Using the entries below, write out the line with "## Mutant 3", the line with "## Mutant 4", and every line in between, exactly as each is written.
=== Begin Enclosure ===
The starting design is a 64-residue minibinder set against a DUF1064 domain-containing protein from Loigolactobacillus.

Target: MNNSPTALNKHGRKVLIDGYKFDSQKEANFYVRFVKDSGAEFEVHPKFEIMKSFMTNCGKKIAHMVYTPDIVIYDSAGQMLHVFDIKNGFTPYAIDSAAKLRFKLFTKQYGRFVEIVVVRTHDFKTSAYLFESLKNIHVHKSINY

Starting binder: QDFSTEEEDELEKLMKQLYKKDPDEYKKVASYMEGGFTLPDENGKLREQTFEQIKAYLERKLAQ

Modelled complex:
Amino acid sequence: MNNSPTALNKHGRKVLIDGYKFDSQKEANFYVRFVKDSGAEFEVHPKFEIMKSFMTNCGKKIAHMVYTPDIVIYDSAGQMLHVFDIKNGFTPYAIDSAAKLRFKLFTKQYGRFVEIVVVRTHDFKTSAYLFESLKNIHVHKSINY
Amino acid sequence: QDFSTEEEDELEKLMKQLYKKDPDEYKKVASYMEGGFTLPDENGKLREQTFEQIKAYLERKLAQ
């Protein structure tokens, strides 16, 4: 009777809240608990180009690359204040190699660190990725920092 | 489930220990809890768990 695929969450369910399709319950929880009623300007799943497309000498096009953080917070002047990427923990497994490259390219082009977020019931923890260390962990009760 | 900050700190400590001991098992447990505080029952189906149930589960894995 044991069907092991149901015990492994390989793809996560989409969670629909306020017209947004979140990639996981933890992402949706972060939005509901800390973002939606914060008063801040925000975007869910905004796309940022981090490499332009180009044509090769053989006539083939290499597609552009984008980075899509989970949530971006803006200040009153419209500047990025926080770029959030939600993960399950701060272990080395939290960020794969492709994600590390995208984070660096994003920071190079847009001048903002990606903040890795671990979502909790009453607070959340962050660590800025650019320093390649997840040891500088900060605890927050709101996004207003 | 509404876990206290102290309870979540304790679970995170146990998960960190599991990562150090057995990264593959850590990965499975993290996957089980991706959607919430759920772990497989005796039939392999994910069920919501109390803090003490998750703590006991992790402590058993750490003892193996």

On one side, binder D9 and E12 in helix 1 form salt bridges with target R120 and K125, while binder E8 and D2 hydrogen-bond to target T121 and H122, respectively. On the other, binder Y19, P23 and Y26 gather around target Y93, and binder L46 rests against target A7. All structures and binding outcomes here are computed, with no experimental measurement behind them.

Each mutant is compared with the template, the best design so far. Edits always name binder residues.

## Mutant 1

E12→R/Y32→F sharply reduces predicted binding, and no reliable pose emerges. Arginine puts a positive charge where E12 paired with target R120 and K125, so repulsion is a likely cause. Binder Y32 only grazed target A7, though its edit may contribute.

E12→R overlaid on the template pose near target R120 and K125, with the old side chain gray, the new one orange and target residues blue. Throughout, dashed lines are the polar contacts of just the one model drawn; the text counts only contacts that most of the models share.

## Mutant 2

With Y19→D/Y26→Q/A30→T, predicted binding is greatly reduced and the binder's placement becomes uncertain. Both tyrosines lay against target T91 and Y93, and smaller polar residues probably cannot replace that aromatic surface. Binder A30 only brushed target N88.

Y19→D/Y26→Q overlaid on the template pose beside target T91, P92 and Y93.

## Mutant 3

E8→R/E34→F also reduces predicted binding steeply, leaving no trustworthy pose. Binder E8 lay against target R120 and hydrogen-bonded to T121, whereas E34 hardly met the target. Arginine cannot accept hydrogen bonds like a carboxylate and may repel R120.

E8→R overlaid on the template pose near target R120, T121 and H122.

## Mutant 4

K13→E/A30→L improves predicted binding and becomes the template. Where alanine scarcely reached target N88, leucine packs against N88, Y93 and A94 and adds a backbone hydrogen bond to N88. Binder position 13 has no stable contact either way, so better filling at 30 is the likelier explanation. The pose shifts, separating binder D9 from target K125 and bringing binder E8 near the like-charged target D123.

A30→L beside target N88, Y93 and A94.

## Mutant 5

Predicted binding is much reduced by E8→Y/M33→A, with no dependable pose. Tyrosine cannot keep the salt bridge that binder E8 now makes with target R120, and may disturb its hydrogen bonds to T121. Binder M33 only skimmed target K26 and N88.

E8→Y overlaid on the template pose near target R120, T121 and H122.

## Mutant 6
=== End Enclosure ===
Result:
## Mutant 3

E8→R/E34→F also reduces predicted binding steeply, leaving no trustworthy pose. Binder E8 lay against target R120 and hydrogen-bonded to T121, whereas E34 hardly met the target. Arginine cannot accept hydrogen bonds like a carboxylate and may repel R120.

E8→R overlaid on the template pose near target R120, T121 and H122.

## Mutant 4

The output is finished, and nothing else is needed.